AlphaZero started from zero, knowing only the rules of the game, and then made 700,000 iterative training steps (mini games of chess) over four hours before taking on Stockfish.

The software had no access to opening books or endgame tables. It simply played a large number of iterative games and learned from both its mistakes and successes.

During this training AlphaZero ran on top of 5,000 first-generation Google Tensorflow processing units to generate those self-played games.

It also used 64 second-generation Tensorflow processing units to train the neural networks that would learn from those games.

Comparatively, during the actual match, AlphaZero ran on a single machine with four Tensorflow processing units.
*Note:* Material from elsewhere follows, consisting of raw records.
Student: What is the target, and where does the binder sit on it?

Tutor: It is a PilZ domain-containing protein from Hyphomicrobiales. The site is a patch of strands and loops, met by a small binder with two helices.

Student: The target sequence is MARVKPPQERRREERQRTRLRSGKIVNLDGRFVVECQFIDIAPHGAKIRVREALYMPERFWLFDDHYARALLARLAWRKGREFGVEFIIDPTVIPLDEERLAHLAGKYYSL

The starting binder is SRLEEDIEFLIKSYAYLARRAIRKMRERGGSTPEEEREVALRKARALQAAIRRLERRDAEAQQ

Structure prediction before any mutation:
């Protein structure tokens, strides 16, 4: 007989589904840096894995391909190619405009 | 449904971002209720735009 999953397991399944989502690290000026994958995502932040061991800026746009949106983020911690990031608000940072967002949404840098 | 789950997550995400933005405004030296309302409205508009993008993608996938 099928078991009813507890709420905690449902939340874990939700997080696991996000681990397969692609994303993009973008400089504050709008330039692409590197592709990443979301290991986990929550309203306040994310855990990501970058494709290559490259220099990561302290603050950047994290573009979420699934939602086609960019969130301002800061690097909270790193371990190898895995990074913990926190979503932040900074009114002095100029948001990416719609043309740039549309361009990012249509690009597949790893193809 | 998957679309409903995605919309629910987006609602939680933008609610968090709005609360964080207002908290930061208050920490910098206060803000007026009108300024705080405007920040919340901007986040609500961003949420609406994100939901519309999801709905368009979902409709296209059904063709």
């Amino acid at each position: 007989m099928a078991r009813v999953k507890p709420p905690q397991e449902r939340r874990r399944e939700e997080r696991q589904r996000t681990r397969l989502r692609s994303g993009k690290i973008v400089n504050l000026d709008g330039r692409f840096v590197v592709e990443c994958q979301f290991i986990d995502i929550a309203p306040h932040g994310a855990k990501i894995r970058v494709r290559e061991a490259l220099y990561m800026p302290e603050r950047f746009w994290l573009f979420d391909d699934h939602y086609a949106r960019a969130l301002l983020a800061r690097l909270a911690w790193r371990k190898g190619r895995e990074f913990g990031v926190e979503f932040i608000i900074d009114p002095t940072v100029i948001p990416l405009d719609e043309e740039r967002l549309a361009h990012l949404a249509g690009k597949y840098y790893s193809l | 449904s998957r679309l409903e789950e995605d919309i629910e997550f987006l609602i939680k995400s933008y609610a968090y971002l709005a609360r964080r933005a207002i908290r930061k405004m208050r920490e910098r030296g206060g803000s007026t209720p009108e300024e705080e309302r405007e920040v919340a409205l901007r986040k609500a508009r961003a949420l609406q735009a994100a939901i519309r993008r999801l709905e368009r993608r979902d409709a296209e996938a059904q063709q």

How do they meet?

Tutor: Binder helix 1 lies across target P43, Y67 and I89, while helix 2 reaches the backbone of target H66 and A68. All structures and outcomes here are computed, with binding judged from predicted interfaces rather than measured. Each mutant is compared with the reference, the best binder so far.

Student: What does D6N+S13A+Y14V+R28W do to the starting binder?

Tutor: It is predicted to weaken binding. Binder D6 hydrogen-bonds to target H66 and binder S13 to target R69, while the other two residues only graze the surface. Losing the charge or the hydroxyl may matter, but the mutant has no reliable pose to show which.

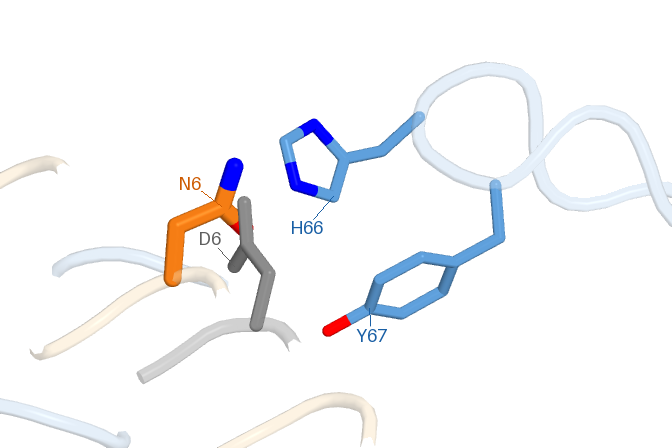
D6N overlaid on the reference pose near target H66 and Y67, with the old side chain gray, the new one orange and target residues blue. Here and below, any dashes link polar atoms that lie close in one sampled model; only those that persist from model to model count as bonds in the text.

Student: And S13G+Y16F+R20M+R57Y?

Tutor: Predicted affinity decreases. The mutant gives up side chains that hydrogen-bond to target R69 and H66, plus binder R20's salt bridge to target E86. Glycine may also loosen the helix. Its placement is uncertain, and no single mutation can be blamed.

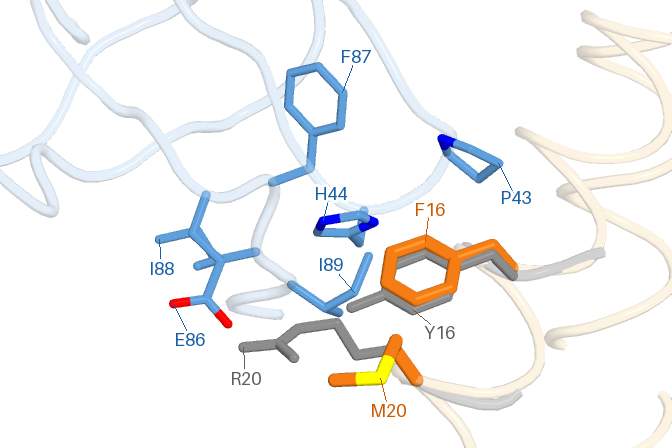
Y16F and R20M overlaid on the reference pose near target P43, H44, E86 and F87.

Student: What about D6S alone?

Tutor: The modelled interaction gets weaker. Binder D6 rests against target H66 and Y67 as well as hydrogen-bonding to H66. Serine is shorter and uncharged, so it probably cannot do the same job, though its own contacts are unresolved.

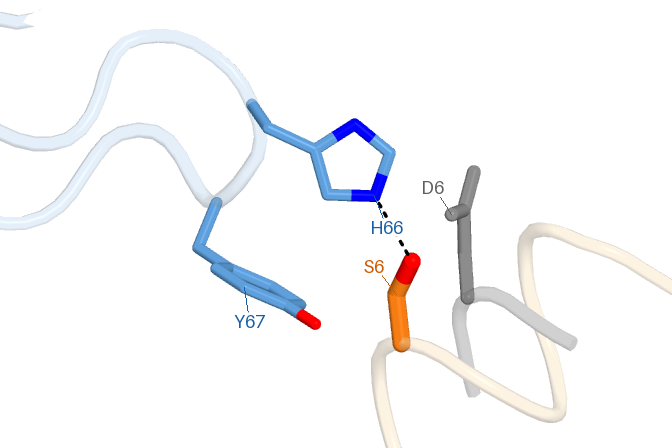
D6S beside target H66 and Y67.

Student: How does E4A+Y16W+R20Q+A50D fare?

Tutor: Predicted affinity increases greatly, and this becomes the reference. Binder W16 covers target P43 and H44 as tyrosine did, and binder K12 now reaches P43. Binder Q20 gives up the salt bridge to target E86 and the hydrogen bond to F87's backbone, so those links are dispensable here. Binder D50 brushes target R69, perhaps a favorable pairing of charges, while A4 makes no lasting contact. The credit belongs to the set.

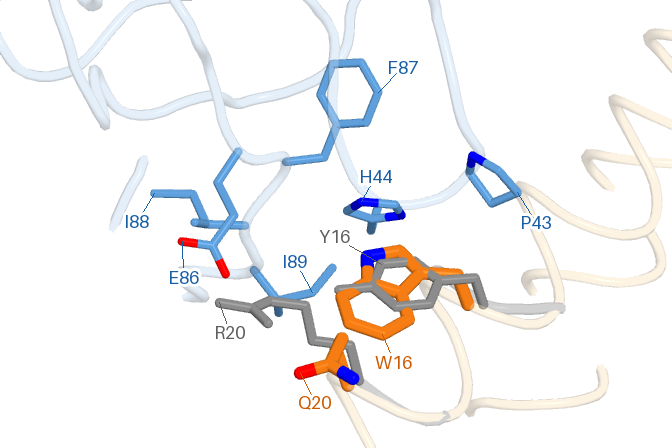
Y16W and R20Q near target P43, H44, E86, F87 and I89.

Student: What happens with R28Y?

In other words, AlphaZero achieved victory in the training room, long before it made its first move against Stockfish.

AI needs both lots of data (games in this case) and the speed with which it can iteratively learn from that data and hardware is the key to unlocking the potential of AI.

And that is why many, disparate technology providers are actively investing in AI-specific processors across a wide array of devices.

AI chips are already entering the market via mobile phones from Apple and Huawei, which carry AI-specific hardware for facial recognition and image processing automation respectively.

Most public cloud platform (the likes of tech giants Microsoft, Google, and Amazon) offer their own or partner-built AI chips from NVIDIA, Intel, and newcomer Graphcore.

Purpose-built hardware is where we’ll see the most innovation and competition in the development of AI algorithms.